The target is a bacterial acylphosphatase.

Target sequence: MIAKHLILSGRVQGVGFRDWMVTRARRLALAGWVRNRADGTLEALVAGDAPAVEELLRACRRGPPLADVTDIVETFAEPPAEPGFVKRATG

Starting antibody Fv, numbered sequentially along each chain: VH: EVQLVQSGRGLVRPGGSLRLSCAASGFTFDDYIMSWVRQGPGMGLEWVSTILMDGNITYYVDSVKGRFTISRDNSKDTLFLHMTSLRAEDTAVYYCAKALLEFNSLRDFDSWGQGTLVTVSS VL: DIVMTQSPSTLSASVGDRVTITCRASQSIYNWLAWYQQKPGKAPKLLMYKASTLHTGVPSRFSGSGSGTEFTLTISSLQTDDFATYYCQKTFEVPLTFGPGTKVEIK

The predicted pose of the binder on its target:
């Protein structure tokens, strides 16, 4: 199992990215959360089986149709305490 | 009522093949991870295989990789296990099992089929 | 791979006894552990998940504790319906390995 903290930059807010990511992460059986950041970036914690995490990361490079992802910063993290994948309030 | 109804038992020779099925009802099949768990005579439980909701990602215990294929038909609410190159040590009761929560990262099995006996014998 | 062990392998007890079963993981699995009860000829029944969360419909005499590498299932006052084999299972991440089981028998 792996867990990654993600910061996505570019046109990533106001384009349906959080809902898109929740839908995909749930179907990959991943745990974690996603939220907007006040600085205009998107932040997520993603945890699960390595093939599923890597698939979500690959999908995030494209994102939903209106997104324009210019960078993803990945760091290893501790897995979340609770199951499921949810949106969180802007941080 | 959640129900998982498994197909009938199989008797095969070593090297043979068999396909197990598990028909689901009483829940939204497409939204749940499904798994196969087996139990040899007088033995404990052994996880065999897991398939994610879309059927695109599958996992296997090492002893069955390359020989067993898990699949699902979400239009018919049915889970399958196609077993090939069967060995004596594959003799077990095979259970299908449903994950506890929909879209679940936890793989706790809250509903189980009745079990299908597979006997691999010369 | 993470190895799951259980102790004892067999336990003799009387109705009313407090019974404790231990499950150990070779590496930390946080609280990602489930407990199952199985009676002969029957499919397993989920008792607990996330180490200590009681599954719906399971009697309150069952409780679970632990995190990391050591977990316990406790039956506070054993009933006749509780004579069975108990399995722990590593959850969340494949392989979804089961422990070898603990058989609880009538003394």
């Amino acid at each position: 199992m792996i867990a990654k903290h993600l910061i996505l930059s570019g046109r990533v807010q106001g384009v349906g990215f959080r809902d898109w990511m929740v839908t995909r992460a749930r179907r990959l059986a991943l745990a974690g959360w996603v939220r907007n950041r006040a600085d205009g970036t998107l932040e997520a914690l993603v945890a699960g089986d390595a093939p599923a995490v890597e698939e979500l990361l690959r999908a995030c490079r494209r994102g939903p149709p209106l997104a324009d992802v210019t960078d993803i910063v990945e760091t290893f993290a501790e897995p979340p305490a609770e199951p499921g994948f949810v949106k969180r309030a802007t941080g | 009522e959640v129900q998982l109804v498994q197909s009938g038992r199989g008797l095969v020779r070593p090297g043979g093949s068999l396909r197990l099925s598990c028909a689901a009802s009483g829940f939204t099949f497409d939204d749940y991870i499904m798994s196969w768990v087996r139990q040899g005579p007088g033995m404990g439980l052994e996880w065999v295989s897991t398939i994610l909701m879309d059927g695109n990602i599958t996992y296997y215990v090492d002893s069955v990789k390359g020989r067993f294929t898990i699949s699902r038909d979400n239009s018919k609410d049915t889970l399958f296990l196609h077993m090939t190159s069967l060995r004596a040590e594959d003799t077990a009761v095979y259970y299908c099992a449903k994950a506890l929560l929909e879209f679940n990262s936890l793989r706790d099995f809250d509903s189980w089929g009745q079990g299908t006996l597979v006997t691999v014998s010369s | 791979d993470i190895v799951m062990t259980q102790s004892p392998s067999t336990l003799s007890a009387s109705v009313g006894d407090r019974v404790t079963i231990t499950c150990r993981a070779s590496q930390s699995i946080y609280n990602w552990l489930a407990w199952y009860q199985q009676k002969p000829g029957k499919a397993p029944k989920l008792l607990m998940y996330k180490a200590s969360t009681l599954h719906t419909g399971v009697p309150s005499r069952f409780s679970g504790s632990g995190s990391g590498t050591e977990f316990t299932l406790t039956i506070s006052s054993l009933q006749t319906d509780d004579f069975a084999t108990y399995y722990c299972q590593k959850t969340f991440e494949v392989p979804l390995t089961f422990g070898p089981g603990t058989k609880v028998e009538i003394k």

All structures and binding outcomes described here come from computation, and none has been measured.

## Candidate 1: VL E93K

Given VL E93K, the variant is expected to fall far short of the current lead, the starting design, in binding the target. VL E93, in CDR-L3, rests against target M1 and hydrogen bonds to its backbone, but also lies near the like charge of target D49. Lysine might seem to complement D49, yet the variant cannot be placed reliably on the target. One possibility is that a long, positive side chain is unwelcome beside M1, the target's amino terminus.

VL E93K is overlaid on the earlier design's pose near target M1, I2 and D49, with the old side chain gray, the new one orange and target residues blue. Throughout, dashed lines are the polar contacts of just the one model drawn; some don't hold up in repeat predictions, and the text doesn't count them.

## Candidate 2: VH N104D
......
Aim of the task → An exact copy of every record is needed, so retype them all.

Exercise output →
The target is a bacterial acylphosphatase.

Target sequence: MIAKHLILSGRVQGVGFRDWMVTRARRLALAGWVRNRADGTLEALVAGDAPAVEELLRACRRGPPLADVTDIVETFAEPPAEPGFVKRATG

Starting antibody Fv, numbered sequentially along each chain: VH: EVQLVQSGRGLVRPGGSLRLSCAASGFTFDDYIMSWVRQGPGMGLEWVSTILMDGNITYYVDSVKGRFTISRDNSKDTLFLHMTSLRAEDTAVYYCAKALLEFNSLRDFDSWGQGTLVTVSS VL: DIVMTQSPSTLSASVGDRVTITCRASQSIYNWLAWYQQKPGKAPKLLMYKASTLHTGVPSRFSGSGSGTEFTLTISSLQTDDFATYYCQKTFEVPLTFGPGTKVEIK

The predicted pose of the binder on its target:
């Protein structure tokens, strides 16, 4: 199992990215959360089986149709305490 | 009522093949991870295989990789296990099992089929 | 791979006894552990998940504790319906390995 903290930059807010990511992460059986950041970036914690995490990361490079992802910063993290994948309030 | 109804038992020779099925009802099949768990005579439980909701990602215990294929038909609410190159040590009761929560990262099995006996014998 | 062990392998007890079963993981699995009860000829029944969360419909005499590498299932006052084999299972991440089981028998 792996867990990654993600910061996505570019046109990533106001384009349906959080809902898109929740839908995909749930179907990959991943745990974690996603939220907007006040600085205009998107932040997520993603945890699960390595093939599923890597698939979500690959999908995030494209994102939903209106997104324009210019960078993803990945760091290893501790897995979340609770199951499921949810949106969180802007941080 | 959640129900998982498994197909009938199989008797095969070593090297043979068999396909197990598990028909689901009483829940939204497409939204749940499904798994196969087996139990040899007088033995404990052994996880065999897991398939994610879309059927695109599958996992296997090492002893069955390359020989067993898990699949699902979400239009018919049915889970399958196609077993090939069967060995004596594959003799077990095979259970299908449903994950506890929909879209679940936890793989706790809250509903189980009745079990299908597979006997691999010369 | 993470190895799951259980102790004892067999336990003799009387109705009313407090019974404790231990499950150990070779590496930390946080609280990602489930407990199952199985009676002969029957499919397993989920008792607990996330180490200590009681599954719906399971009697309150069952409780679970632990995190990391050591977990316990406790039956506070054993009933006749509780004579069975108990399995722990590593959850969340494949392989979804089961422990070898603990058989609880009538003394």
């Amino acid at each position: 199992m792996i867990a990654k903290h993600l910061i996505l930059s570019g046109r990533v807010q106001g384009v349906g990215f959080r809902d898109w990511m929740v839908t995909r992460a749930r179907r990959l059986a991943l745990a974690g959360w996603v939220r907007n950041r006040a600085d205009g970036t998107l932040e997520a914690l993603v945890a699960g089986d390595a093939p599923a995490v890597e698939e979500l990361l690959r999908a995030c490079r494209r994102g939903p149709p209106l997104a324009d992802v210019t960078d993803i910063v990945e760091t290893f993290a501790e897995p979340p305490a609770e199951p499921g994948f949810v949106k969180r309030a802007t941080g | 009522e959640v129900q998982l109804v498994q197909s009938g038992r199989g008797l095969v020779r070593p090297g043979g093949s068999l396909r197990l099925s598990c028909a689901a009802s009483g829940f939204t099949f497409d939204d749940y991870i499904m798994s196969w768990v087996r139990q040899g005579p007088g033995m404990g439980l052994e996880w065999v295989s897991t398939i994610l909701m879309d059927g695109n990602i599958t996992y296997y215990v090492d002893s069955v990789k390359g020989r067993f294929t898990i699949s699902r038909d979400n239009s018919k609410d049915t889970l399958f296990l196609h077993m090939t190159s069967l060995r004596a040590e594959d003799t077990a009761v095979y259970y299908c099992a449903k994950a506890l929560l929909e879209f679940n990262s936890l793989r706790d099995f809250d509903s189980w089929g009745q079990g299908t006996l597979v006997t691999v014998s010369s | 791979d993470i190895v799951m062990t259980q102790s004892p392998s067999t336990l003799s007890a009387s109705v009313g006894d407090r019974v404790t079963i231990t499950c150990r993981a070779s590496q930390s699995i946080y609280n990602w552990l489930a407990w199952y009860q199985q009676k002969p000829g029957k499919a397993p029944k989920l008792l607990m998940y996330k180490a200590s969360t009681l599954h719906t419909g399971v009697p309150s005499r069952f409780s679970g504790s632990g995190s990391g590498t050591e977990f316990t299932l406790t039956i506070s006052s054993l009933q006749t319906d509780d004579f069975a084999t108990y399995y722990c299972q590593k959850t969340f991440e494949v392989p979804l390995t089961f422990g070898p089981g603990t058989k609880v028998e009538i003394k």

All structures and binding outcomes described here come from computation, and none has been measured.

## Candidate 1: VL E93K

Given VL E93K, the variant is expected to fall far short of the current lead, the starting design, in binding the target. VL E93, in CDR-L3, rests against target M1 and hydrogen bonds to its backbone, but also lies near the like charge of target D49. Lysine might seem to complement D49, yet the variant cannot be placed reliably on the target. One possibility is that a long, positive side chain is unwelcome beside M1, the target's amino terminus.

VL E93K is overlaid on the earlier design's pose near target M1, I2 and D49, with the old side chain gray, the new one orange and target residues blue. Throughout, dashed lines are the polar contacts of just the one model drawn; some don't hold up in repeat predictions, and the text doesn't count them.

## Candidate 2: VH N104D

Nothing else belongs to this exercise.